Assignment:
Go through the material below and return each line with the string "could" in it.

Task inputs:
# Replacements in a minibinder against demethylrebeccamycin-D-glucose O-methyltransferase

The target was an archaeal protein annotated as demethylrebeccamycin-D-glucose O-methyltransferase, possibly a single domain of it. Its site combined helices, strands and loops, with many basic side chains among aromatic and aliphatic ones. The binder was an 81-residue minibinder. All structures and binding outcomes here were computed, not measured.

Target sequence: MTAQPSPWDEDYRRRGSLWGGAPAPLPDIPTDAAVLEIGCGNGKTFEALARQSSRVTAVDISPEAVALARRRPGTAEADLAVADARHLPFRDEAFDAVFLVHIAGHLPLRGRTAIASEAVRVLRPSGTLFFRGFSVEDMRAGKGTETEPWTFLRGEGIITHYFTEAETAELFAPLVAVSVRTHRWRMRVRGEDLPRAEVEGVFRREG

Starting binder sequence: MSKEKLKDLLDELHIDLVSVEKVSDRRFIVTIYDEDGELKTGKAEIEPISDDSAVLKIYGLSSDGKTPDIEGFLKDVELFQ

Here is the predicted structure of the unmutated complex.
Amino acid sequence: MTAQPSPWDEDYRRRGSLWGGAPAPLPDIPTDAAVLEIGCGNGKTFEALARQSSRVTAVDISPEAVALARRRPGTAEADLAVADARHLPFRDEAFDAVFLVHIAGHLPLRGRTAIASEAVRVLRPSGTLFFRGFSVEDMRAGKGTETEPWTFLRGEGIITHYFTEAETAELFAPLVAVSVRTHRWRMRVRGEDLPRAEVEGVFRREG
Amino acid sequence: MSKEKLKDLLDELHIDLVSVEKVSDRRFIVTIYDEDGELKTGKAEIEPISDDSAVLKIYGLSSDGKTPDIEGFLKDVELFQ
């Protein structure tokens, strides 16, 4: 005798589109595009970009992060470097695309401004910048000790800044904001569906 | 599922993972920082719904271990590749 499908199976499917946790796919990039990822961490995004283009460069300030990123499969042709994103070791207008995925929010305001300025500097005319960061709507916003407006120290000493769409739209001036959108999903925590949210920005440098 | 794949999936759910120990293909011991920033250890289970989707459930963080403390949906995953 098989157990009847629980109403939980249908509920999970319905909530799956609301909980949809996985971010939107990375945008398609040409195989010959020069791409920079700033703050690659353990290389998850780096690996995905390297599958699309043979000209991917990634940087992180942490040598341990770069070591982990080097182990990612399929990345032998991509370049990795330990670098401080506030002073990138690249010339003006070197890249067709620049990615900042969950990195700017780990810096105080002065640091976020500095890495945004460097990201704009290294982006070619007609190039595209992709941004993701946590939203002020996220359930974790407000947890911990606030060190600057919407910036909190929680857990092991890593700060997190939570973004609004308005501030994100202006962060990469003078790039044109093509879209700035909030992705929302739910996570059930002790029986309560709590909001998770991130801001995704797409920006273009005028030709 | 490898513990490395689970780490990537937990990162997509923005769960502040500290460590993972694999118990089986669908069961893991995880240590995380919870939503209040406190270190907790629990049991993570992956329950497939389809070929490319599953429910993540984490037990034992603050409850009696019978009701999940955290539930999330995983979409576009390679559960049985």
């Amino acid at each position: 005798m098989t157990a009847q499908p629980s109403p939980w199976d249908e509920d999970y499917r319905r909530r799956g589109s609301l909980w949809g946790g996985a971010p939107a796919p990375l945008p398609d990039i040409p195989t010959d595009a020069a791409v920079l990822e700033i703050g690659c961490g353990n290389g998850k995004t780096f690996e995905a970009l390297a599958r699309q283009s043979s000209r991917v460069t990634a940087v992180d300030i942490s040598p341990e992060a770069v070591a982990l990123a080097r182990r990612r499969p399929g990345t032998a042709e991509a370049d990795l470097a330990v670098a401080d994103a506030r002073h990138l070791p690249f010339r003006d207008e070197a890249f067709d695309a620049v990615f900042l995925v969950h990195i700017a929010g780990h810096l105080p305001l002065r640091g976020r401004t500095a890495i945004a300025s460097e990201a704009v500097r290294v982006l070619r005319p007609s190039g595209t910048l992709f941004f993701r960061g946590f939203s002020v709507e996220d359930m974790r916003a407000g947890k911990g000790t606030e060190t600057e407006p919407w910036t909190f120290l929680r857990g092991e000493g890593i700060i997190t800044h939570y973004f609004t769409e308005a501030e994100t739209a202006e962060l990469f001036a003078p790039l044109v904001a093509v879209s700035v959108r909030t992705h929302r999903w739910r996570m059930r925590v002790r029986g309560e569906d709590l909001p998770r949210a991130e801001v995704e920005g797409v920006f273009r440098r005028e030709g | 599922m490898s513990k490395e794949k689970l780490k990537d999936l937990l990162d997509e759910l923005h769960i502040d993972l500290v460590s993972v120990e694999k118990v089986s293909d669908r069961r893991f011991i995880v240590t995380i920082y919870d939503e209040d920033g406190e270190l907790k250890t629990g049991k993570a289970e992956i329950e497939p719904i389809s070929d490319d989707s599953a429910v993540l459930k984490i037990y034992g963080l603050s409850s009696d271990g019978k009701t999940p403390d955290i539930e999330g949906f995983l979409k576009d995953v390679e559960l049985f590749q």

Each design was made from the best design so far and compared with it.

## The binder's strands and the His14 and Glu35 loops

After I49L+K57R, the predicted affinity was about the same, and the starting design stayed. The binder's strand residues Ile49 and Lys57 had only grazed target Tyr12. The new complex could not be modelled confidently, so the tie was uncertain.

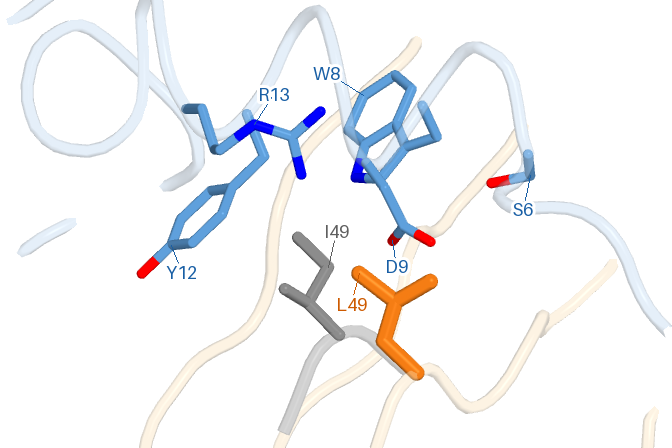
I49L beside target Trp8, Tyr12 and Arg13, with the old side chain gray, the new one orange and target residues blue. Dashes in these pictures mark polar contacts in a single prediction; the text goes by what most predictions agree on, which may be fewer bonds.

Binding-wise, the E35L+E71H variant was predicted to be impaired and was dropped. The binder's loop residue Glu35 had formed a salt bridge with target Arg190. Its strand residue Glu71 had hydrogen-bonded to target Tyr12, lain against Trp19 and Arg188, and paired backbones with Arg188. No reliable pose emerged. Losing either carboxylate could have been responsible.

Solution to the exercise:
After I49L+K57R, the predicted affinity was about the same, and the starting design stayed. The binder's strand residues Ile49 and Lys57 had only grazed target Tyr12. The new complex could not be modelled confidently, so the tie was uncertain.
Binding-wise, the E35L+E71H variant was predicted to be impaired and was dropped. The binder's loop residue Glu35 had formed a salt bridge with target Arg190. Its strand residue Glu71 had hydrogen-bonded to target Tyr12, lain against Trp19 and Arg188, and paired backbones with Arg188. No reliable pose emerged. Losing either carboxylate could have been responsible.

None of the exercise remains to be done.